In the report, “Geographic Variation in Fee-for-Service Medicare Beneficiaries’ Medical Costs Is Largely Explained by Disease Burden,” first published in Medical Care Research and Review, researchers from George Mason University and University of California, Davis took a look at ways of adjusting for patient health.
They found that better accounting for health status could explain at least 75 percent to 85 percent of Medicare geographic cost differences between high- and low-cost areas.
While past research has suggested Medicare costs could be reduced by nearly one-third, without harming health, if all providers adopted treatment patterns found in low-cost areas, this new report questions how well those studies accounted for differences in Medicare beneficiaries’ health status, experts say.
“Geographic variation research has been used to argue that there is considerable waste and inefficiency in the delivery of health care,” write James D. Reschovsky, Jack Hadley and Patrick S. Romano, MD, in the report. “We do not question this conclusion, but caution that inefficiencies in American health care may not be nearly as strongly related to geography as the Dartmouth Atlas of Healthcare and others have suggested.”
While certain data limitations “may preclude ever developing the perfect casemix adjustment approach,” they write, “our results suggest that the portion of the geographic variation that can be explained by patient health is much greater than previously estimated, leaving less of the geographic variation potentially attributable to inefficiency.”
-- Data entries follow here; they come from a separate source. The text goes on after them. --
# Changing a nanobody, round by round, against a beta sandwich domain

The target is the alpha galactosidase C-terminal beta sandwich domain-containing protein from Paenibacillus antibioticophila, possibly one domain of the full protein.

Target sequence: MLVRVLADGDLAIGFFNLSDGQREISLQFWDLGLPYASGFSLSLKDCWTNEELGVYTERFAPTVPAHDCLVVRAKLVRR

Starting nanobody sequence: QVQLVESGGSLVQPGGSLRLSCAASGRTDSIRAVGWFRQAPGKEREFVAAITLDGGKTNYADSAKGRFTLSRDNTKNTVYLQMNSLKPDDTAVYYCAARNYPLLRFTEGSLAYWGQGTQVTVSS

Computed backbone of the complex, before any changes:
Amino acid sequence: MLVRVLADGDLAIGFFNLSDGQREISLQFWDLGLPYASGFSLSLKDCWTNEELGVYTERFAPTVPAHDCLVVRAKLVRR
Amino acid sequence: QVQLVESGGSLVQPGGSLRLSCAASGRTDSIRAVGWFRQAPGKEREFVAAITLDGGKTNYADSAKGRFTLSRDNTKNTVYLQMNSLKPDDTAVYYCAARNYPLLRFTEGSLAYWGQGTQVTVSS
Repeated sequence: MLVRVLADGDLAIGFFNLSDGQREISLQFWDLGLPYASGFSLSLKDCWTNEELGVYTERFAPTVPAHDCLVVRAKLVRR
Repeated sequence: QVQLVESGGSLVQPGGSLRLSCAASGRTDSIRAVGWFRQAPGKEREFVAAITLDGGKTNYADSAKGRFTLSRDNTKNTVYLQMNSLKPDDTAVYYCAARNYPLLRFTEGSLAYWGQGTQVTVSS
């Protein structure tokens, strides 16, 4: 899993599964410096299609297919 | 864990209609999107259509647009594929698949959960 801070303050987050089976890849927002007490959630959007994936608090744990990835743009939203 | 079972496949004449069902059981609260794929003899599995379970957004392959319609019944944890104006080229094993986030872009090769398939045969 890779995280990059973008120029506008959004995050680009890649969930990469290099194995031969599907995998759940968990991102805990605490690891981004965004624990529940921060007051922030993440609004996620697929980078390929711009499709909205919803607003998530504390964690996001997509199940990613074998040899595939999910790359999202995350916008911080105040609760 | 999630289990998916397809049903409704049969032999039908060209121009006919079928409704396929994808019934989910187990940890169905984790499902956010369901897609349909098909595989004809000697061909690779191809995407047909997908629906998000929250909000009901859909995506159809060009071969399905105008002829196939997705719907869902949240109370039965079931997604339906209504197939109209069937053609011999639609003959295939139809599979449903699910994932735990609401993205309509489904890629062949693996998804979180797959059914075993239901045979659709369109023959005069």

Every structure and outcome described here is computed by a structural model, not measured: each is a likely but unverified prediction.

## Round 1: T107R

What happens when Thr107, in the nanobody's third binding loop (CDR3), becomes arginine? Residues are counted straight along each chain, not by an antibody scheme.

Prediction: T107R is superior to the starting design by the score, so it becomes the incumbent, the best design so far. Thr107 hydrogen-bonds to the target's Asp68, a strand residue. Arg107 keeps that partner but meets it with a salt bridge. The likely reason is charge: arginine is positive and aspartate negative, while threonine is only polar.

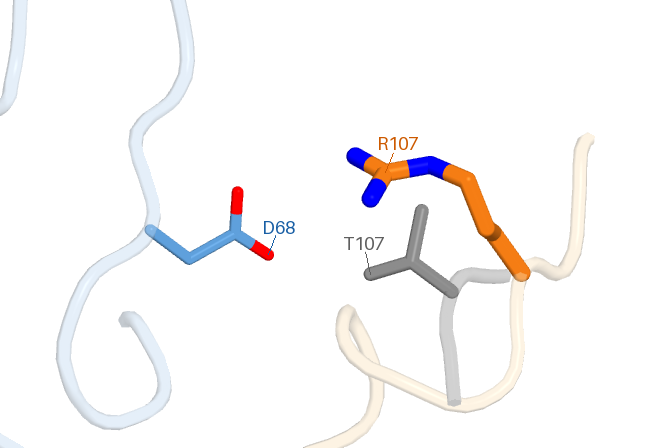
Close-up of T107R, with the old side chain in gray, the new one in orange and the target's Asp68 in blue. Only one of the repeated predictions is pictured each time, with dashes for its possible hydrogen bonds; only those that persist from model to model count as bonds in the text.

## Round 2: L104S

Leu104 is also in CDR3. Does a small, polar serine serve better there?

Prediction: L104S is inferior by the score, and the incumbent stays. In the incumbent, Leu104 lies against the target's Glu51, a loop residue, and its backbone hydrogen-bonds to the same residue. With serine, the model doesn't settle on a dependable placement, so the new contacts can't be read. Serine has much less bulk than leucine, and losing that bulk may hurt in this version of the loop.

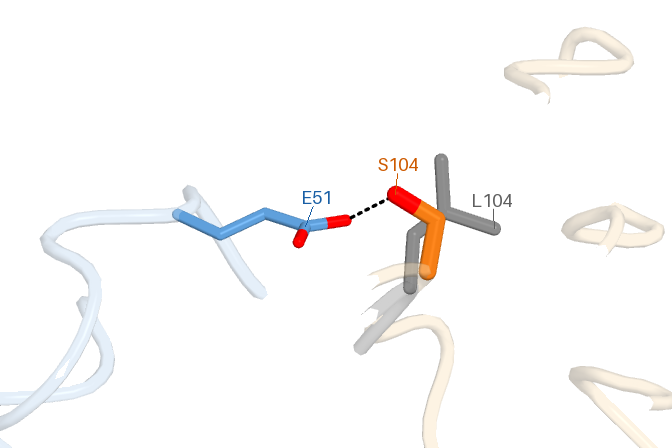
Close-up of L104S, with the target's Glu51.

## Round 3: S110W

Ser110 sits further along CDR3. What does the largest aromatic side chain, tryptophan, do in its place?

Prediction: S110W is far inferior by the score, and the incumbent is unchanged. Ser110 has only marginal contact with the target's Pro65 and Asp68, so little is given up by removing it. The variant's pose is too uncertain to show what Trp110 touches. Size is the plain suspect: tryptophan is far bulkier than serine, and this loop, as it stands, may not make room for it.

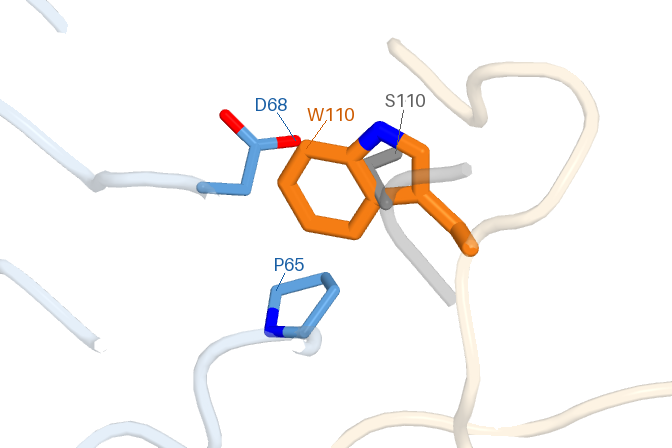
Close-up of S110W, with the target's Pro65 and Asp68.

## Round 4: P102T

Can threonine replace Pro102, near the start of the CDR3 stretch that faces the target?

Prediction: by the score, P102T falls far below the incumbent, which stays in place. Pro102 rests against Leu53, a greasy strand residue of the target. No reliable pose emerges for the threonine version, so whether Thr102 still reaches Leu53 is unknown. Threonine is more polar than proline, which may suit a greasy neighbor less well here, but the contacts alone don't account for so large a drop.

Past research into geographic variations often used average spending on beneficiaries in their final months of life to adjust for area differences in health and define high- and low-cost areas, the study points out. That approach, though, assumes people near death have roughly equal health status.
However, Reschovsky et al. found that beneficiaries near death varied considerably in terms of the number and types of conditions they had, and that those differences in health status explained 84 percent of the health care costs during their final year of life, according to the report.
This differed little – two percentage points less – from when the same casemix indicators were applied to the entire elderly Medicare population. Because the end-of-life spending approach fails to effectively account for differences in population health, it misclassifies many areas in terms of how costly they are in treating Medicare patients, the study found.